**Task description**
Take the line containing "Light-chain G93K beside" as the first and the last line of the records below as the end, and please set down only what lies between them exactly, both ends included.
____ Exercise inputs
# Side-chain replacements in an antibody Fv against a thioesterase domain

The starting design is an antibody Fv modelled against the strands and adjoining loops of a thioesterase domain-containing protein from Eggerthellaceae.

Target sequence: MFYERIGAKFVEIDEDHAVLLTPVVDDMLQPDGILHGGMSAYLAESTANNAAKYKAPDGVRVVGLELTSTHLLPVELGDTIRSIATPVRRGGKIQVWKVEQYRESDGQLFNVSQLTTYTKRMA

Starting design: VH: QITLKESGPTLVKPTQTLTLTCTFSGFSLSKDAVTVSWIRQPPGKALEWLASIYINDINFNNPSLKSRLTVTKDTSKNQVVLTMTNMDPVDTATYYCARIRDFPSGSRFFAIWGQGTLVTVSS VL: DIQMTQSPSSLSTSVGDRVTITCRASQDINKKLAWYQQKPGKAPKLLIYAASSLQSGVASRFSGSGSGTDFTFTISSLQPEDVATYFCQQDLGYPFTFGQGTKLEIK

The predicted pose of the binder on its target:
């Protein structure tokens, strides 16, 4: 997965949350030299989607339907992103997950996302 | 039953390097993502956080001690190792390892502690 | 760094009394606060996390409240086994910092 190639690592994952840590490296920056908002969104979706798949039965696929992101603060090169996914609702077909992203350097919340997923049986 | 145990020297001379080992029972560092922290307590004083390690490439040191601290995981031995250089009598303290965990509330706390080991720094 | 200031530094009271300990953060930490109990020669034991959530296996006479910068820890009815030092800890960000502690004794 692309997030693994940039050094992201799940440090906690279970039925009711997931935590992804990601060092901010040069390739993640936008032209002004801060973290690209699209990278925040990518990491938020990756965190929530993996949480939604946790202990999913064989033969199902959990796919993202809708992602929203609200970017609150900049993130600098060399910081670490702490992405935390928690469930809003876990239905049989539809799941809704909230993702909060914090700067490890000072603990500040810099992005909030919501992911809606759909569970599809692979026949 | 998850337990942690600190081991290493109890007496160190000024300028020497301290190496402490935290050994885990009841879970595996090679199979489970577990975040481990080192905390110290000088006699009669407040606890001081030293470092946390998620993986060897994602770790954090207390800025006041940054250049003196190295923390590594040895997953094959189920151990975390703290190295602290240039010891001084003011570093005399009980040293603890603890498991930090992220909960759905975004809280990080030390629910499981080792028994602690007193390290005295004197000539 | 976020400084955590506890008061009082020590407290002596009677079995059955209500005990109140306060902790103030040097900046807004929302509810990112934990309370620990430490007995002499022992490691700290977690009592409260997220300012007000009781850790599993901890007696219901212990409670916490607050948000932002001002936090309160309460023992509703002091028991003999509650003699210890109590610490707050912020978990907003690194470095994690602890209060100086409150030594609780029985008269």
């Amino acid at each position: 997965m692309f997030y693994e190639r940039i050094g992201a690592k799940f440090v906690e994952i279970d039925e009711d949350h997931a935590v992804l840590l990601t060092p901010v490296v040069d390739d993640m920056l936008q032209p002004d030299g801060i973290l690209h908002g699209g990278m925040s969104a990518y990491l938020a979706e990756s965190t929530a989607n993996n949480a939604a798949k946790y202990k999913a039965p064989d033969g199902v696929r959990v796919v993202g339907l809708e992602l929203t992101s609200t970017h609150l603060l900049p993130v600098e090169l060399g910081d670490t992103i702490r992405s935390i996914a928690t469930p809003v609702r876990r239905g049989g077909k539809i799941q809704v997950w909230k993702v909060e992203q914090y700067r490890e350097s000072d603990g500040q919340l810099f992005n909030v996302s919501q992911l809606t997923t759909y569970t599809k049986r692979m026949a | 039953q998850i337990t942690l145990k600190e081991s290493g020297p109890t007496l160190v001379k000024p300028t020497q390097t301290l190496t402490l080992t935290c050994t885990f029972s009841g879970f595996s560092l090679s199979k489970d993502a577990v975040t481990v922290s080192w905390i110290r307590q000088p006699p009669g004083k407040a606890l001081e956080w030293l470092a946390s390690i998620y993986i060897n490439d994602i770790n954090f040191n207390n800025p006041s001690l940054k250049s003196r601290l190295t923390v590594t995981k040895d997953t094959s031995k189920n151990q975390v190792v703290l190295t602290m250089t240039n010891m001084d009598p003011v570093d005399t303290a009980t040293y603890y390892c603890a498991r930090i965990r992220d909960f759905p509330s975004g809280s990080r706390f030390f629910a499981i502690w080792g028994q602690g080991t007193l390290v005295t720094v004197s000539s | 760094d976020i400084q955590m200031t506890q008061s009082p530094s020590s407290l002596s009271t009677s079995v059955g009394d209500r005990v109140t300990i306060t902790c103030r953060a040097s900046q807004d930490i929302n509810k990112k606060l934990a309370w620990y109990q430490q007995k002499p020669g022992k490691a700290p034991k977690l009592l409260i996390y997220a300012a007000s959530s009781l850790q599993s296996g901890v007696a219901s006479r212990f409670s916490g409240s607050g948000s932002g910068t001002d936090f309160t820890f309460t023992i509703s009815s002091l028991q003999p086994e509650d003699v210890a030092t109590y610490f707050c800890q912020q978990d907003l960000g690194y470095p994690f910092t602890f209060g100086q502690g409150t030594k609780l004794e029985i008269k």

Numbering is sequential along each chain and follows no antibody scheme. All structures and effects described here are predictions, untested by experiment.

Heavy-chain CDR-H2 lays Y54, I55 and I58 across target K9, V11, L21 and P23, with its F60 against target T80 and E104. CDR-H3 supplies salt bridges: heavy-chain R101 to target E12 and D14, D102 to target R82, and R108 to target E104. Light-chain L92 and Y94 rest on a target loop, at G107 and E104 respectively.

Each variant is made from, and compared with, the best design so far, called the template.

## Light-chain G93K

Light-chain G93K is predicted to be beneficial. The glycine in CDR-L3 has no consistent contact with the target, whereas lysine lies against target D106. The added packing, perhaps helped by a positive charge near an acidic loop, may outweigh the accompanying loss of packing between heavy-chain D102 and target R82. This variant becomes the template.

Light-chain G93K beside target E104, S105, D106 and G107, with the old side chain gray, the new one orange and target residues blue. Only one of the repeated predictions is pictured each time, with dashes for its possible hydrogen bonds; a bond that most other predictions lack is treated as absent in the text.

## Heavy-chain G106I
________
**Written solution**
Light-chain G93K beside target E104, S105, D106 and G107, with the old side chain gray, the new one orange and target residues blue. Only one of the repeated predictions is pictured each time, with dashes for its possible hydrogen bonds; a bond that most other predictions lack is treated as absent in the text.

## Heavy-chain G106I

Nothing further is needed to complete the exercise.